According to statistical data, Earl was off the hook–he was from the tenth most obscure state in the nation. That, in itself, was justification for leaving Christmas lights up year round.
Things hadn’t been the same, since Brother Dudley, down at the church, died. Earl held on to beliefs; that someday, things would get better–but, they never did.
Heavy dew, dripped in mini-rainstorms, under long-leafed pines. Unfiltered anger came out in waves.
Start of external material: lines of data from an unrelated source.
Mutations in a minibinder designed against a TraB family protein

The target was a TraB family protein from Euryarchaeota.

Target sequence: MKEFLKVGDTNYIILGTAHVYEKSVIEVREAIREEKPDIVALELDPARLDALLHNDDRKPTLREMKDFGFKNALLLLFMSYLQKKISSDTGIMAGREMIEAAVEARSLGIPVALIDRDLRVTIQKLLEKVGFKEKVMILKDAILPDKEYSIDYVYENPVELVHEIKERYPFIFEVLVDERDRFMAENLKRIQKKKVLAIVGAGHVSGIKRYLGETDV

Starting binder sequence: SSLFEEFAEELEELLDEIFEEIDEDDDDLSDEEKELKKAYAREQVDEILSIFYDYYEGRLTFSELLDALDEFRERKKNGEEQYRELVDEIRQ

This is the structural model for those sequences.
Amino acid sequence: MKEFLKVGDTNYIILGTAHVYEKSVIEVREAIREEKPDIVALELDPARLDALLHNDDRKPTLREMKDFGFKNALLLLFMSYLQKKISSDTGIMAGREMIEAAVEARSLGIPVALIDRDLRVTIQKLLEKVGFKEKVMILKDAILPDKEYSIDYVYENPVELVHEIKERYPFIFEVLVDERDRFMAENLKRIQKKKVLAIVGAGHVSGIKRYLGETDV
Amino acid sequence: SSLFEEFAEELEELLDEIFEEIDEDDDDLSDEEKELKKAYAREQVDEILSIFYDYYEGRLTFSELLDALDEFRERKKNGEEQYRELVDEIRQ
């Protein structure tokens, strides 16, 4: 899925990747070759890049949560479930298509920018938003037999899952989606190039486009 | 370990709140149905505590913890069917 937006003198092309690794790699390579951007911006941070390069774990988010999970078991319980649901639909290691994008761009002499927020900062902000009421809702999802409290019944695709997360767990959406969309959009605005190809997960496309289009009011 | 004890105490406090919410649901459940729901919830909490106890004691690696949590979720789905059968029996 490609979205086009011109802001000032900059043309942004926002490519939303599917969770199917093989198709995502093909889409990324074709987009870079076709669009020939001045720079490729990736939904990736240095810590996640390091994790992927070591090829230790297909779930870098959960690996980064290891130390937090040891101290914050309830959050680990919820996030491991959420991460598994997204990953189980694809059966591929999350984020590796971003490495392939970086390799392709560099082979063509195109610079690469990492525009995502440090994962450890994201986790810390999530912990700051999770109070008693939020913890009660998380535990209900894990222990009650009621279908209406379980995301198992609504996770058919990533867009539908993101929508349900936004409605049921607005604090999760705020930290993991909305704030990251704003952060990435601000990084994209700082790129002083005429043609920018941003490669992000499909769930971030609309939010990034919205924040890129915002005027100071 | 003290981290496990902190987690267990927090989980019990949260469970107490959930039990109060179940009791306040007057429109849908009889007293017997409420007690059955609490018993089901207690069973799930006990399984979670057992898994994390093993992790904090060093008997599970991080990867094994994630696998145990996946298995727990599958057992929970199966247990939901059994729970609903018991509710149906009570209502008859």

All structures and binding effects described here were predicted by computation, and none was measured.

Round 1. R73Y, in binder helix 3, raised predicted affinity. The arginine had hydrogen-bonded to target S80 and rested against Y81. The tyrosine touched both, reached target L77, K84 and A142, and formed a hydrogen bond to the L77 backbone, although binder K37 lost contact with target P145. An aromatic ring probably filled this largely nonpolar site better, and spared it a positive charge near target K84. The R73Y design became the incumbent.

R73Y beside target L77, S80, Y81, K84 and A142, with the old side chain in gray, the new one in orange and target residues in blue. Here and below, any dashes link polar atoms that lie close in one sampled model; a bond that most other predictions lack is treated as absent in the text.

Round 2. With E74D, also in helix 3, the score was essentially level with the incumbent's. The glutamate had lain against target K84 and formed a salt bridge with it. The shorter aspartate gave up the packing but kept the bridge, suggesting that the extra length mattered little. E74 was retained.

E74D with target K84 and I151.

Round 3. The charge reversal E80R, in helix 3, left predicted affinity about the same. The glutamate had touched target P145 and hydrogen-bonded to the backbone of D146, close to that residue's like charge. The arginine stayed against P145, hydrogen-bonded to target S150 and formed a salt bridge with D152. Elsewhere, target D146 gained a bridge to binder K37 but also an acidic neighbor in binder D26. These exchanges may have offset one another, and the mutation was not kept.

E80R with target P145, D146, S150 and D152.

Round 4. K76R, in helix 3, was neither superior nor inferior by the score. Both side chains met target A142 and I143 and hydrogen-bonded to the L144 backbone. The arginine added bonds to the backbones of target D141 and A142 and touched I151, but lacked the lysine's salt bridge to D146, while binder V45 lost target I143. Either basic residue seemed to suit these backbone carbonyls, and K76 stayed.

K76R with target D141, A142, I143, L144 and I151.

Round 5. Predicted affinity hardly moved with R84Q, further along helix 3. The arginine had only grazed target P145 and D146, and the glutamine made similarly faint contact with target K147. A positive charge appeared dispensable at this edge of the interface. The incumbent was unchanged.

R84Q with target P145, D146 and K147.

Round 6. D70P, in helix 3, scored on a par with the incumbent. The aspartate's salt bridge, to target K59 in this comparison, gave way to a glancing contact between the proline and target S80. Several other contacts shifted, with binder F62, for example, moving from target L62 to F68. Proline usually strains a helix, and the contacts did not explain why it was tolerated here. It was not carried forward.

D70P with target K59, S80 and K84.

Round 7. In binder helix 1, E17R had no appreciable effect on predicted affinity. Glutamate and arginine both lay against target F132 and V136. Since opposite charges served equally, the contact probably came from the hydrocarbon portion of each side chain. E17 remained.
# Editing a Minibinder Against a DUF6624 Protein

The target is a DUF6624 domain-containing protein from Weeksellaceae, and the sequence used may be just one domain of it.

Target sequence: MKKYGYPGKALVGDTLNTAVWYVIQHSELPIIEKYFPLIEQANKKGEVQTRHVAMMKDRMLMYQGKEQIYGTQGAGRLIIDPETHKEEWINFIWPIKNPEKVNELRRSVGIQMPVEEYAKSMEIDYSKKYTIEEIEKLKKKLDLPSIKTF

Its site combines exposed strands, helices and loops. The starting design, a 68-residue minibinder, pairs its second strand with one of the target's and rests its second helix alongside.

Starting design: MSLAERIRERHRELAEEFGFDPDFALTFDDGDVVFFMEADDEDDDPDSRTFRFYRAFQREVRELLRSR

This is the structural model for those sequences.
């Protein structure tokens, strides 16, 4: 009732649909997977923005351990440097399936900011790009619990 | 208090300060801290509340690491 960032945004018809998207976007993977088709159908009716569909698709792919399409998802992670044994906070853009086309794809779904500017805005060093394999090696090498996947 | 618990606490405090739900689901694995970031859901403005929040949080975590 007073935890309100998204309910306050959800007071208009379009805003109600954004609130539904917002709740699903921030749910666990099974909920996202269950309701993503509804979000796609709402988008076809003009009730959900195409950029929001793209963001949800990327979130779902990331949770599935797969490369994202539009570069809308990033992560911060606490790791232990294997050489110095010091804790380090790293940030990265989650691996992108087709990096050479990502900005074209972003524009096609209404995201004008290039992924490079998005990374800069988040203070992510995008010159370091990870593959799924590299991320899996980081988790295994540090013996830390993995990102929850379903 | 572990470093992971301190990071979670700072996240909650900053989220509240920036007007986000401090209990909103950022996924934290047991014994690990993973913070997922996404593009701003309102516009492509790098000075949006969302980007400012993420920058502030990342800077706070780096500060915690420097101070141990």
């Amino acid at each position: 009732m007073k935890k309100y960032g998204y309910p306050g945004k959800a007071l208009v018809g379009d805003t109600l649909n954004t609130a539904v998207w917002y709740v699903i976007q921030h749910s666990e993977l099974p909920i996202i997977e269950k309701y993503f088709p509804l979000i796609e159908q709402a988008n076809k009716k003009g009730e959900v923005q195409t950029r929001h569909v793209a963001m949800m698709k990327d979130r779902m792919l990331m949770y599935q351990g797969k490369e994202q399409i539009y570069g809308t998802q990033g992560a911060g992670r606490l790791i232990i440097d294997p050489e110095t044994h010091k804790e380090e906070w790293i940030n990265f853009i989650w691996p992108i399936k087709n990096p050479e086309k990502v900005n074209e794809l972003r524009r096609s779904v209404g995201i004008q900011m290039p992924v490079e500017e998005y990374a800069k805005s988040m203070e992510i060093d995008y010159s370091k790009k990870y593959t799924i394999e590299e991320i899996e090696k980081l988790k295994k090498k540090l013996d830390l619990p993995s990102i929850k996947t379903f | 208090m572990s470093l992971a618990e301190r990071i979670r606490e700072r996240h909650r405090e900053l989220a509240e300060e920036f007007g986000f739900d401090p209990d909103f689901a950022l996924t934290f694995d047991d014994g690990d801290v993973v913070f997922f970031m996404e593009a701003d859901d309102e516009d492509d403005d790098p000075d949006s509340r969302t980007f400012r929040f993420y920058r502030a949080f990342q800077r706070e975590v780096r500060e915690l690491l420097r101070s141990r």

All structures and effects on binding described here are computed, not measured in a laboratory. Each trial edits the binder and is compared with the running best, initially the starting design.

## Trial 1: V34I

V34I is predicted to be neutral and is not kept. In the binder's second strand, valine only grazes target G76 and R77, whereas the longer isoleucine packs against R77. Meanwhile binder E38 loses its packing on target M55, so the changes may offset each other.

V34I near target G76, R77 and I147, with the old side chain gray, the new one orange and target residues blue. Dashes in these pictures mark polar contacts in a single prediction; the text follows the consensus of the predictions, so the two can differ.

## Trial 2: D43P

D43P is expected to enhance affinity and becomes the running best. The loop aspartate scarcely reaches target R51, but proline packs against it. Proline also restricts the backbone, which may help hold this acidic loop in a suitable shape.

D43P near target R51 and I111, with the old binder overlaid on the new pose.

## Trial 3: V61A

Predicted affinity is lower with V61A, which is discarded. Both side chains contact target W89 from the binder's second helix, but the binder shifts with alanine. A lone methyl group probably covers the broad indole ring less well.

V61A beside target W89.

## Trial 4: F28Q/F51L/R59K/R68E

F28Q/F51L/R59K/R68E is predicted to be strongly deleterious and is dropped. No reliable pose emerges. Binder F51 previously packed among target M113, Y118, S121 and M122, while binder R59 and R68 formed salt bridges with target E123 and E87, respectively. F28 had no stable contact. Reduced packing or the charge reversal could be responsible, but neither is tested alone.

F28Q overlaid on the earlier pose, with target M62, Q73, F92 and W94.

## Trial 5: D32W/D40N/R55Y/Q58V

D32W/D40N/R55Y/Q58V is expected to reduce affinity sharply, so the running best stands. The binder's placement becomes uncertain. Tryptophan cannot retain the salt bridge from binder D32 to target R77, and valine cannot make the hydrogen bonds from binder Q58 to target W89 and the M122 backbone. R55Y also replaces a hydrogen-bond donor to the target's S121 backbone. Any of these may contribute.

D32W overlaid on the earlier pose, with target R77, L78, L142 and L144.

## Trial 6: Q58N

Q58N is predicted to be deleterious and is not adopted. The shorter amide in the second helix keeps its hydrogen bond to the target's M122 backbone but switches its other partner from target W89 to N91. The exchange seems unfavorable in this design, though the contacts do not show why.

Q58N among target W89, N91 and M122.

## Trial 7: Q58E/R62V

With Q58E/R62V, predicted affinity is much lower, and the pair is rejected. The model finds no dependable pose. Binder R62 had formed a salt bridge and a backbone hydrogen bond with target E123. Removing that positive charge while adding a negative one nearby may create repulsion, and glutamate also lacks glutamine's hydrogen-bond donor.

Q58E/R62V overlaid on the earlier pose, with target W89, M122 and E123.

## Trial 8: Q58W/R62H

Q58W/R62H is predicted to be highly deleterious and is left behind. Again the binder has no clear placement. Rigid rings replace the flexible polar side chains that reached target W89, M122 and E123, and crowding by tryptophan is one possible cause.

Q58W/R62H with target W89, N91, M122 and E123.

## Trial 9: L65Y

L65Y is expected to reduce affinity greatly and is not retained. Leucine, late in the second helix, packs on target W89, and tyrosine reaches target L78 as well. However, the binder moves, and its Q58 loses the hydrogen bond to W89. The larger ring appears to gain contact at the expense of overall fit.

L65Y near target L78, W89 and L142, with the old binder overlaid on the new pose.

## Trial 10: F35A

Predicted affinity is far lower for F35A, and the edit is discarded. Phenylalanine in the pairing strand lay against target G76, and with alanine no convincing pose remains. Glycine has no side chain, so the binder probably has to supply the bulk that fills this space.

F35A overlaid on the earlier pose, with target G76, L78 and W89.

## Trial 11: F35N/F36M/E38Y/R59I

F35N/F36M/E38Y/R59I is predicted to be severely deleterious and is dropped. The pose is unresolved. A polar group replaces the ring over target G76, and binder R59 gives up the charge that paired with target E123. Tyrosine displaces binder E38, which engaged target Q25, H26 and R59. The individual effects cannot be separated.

“Sumbitch, I don’t think I’m hip enough for this crowd,” Earl said, as he departed. “I’m going back to the trailer park–cracking open a six-pack. If this damned truck don’t start; I’m gonna’ shoot it.”
After the infamous, “Fluffy Buffalo” potato chip kerfuffle, and pinochle debacle at the VFW–Earl’s patience was worn thin. He’d apologized–wasn’t sure what for. Somebody else started the whole thing–he got the blame.
So, Hallelujah! I’m their bum, bum. What else was new? It’ll be somebody else, next time. Wrong place, wrong time–he figured. When would Fred and crew, forget about the unfortunate event? It was last October–for Cripe’s sake.
Bob “the biker,” pedaled his way to work. “Movin’ Mary,” was on her front stoop, talking with neighbor, Marge. Marge, talked with her hands. Mary shifted, from one foot, to the other, as she talked; it was quite a picture.
Stan, the resident, recluse–aka, “the talker,” peered out from behind living room curtains, across the street. Could he be missing out on something?
Earl pulled down the visor to block the blinding sun. Several scratch-off lottery tickets, fell to the floor. If Earl couldn’t see the sunrise everyday–he may as well have been in jail. Earl parked, held the storm door with his foot; opened the front door.
He collapsed on the living room sofa–switched on the television. Temptations resumed from the day before. Earl continued the life, of someone, voted, least unlikely, to succeed.